V4 is still on testnet. Zero revenue. A few audits (which is good). But Labs wants to freeze V3 features and "gradually adjust parameters to encourage migration."
@DeFi_EzR3aL asked the obvious: "If v4 for example fails and we push users out of v3, the DAO is at risk of not being able to survive."
This would nuke $AAVE bags.
Importantly, fewer teams means fewer eyes on code, fewer checks on risk, more concentrated decisions. For a protocol securing billions in USD, that directly impacts depositor confidence, TVL, revenue, and token price.
Traders and holders understand this:
BGD left, if ACI lefts after and only Aave Labs controls the security, expenditures, the DAO etc... What happens to the token price?
The bundled vote and what I want to see
AWW bundles revenue alignment, V4 ratification, foundation creation, and $51M funding into one vote.
ACI traced 663K votes to a single cluster connected to founding Aave team.

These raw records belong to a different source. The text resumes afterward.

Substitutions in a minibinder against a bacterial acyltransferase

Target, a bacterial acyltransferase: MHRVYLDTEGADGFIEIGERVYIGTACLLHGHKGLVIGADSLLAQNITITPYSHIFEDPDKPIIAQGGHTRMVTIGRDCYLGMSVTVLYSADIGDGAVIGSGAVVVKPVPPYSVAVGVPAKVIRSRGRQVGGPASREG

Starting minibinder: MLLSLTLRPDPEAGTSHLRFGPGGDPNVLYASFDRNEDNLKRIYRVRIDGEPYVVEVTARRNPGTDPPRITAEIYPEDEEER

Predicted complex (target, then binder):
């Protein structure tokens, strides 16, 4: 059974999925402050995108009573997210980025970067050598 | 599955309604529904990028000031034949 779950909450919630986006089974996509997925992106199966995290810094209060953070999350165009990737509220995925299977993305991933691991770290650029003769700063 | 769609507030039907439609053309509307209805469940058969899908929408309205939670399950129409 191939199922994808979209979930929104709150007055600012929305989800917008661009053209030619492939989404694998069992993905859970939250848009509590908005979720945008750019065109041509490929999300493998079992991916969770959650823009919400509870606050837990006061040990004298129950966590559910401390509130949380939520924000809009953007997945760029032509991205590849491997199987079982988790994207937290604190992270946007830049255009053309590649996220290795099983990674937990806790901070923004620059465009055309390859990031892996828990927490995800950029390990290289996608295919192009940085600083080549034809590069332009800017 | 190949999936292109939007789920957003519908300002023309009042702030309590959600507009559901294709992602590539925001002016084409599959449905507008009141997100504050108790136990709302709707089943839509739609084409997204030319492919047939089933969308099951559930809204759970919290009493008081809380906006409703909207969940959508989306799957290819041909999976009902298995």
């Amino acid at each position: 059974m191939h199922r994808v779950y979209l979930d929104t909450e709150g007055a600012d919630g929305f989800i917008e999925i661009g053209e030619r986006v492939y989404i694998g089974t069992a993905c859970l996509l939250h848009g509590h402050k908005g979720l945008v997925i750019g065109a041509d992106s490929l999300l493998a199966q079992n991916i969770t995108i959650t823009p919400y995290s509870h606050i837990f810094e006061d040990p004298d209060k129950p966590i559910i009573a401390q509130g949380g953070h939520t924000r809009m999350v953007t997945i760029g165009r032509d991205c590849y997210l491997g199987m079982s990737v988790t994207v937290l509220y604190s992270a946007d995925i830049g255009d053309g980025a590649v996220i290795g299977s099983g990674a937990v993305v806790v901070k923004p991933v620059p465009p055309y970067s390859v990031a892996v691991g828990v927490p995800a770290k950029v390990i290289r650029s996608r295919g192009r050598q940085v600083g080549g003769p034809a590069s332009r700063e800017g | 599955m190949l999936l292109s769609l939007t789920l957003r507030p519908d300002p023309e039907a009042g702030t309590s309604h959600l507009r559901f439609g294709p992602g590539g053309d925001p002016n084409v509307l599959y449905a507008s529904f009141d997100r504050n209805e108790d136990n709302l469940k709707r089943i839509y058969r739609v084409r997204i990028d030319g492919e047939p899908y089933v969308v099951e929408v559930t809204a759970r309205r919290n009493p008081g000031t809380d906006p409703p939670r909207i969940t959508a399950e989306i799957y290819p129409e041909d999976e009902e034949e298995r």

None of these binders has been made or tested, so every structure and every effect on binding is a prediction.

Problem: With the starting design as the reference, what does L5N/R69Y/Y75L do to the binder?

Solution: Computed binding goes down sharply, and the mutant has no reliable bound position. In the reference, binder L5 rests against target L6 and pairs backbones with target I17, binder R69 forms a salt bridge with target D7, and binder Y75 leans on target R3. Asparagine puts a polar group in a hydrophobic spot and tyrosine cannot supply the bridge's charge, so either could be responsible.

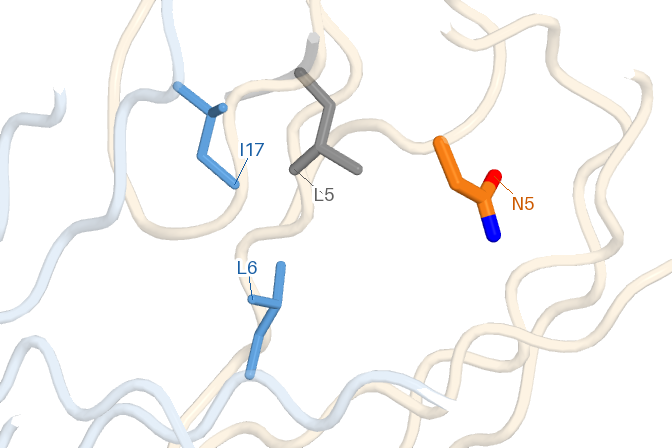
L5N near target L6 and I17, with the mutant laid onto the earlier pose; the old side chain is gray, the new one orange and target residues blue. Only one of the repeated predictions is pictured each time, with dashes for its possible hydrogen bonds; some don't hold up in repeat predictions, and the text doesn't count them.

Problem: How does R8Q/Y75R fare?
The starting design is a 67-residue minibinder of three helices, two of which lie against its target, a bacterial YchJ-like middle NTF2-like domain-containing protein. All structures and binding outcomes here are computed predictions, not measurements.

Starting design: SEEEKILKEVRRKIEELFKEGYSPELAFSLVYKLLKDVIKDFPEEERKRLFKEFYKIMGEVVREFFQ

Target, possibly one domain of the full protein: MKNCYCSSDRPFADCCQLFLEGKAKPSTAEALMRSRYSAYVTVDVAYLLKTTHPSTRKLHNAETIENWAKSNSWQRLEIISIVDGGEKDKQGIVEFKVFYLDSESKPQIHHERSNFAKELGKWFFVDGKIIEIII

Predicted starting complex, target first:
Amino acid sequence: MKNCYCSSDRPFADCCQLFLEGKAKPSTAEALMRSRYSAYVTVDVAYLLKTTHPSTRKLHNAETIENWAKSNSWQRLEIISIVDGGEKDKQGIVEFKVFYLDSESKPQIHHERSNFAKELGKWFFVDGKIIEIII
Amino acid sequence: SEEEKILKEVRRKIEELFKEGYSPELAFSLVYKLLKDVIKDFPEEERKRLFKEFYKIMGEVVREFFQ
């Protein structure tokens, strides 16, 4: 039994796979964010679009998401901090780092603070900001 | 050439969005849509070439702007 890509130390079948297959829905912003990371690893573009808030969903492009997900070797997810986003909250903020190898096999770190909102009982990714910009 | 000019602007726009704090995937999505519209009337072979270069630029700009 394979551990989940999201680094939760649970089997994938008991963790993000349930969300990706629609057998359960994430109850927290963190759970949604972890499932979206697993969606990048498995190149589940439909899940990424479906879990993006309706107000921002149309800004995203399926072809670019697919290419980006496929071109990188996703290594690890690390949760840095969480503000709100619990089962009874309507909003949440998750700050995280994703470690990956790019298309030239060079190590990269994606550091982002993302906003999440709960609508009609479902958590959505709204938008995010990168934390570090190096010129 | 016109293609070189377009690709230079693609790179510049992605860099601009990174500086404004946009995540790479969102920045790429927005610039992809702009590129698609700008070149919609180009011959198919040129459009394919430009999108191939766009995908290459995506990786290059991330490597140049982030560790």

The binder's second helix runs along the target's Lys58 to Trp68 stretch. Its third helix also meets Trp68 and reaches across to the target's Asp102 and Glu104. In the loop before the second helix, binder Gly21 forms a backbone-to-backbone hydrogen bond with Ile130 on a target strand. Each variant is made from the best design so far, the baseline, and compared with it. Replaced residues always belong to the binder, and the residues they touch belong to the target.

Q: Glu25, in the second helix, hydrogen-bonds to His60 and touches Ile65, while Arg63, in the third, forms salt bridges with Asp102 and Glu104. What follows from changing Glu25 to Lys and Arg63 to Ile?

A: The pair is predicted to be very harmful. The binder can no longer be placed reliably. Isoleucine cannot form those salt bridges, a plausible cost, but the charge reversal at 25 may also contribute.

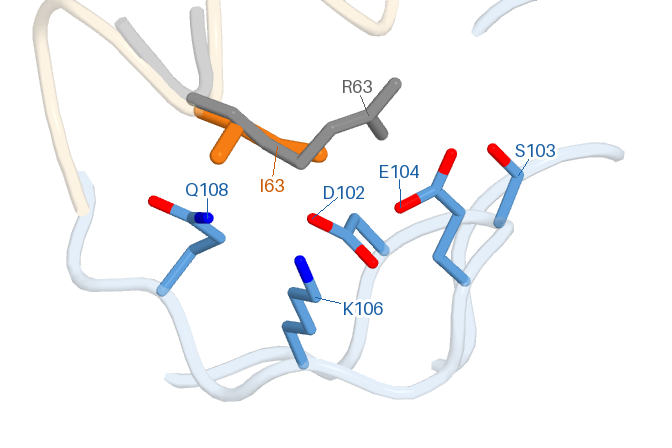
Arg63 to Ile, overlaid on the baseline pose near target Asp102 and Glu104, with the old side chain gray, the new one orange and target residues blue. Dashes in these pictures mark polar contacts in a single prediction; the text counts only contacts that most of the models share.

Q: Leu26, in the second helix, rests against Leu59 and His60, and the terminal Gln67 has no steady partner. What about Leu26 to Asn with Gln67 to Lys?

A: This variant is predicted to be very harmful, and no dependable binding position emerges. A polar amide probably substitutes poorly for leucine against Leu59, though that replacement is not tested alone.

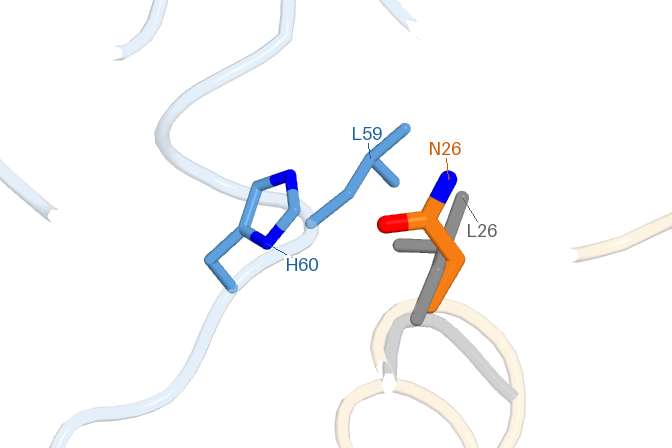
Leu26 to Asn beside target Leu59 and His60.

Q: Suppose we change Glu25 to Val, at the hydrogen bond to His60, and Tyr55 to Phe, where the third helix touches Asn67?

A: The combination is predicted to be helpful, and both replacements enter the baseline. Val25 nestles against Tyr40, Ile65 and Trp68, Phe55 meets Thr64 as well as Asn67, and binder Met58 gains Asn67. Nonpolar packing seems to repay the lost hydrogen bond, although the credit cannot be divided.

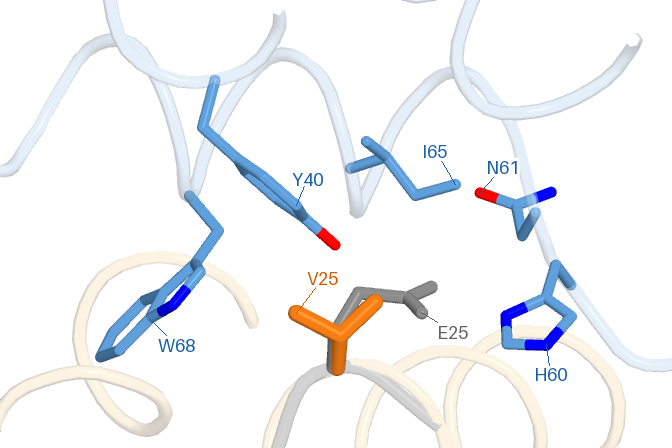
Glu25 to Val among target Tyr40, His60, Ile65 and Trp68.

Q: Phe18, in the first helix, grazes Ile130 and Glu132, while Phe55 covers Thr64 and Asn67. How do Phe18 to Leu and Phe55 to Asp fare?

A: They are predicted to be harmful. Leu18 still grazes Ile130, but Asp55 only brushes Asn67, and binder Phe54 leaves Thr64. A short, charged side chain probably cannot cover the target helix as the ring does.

That's enough to swing any contested vote.
I support revenue alignment. I support the IP foundation. I support paying Labs well.
Before voting yes on the full package, I want:
an accountability report like ACI's.
AAVE holdings disclosure.
Consider 4-year vesting for 75k AAVE as standard, not 2.
V3 freeze only after V4 proves itself in production.
And unbundle the vote. Let each part stand on its own.
Big plus: Work on maintaining Aave Service providers from leaving.
Lastly, it is worrying that after so much feedback there were no edits to the original proposal.
The bottom line
The market gave us a futarchy-style signal. It pumped on revenue alignment and dumped on contributor loss.
MORPHO is outperforming AAVE while charging zero fees with a fraction of the TVL. The market is saying governance dysfunction hurts more than $140M in revenue helps.
Aave's dominance was built by multiple teams competing and collaborating. That model produced $140M in 2025. Consolidating everything under one entity is how you lose it.
Pass the parts that pump our bags. Fix the parts that don't.
"Aave will win" means $AAVE token pumping.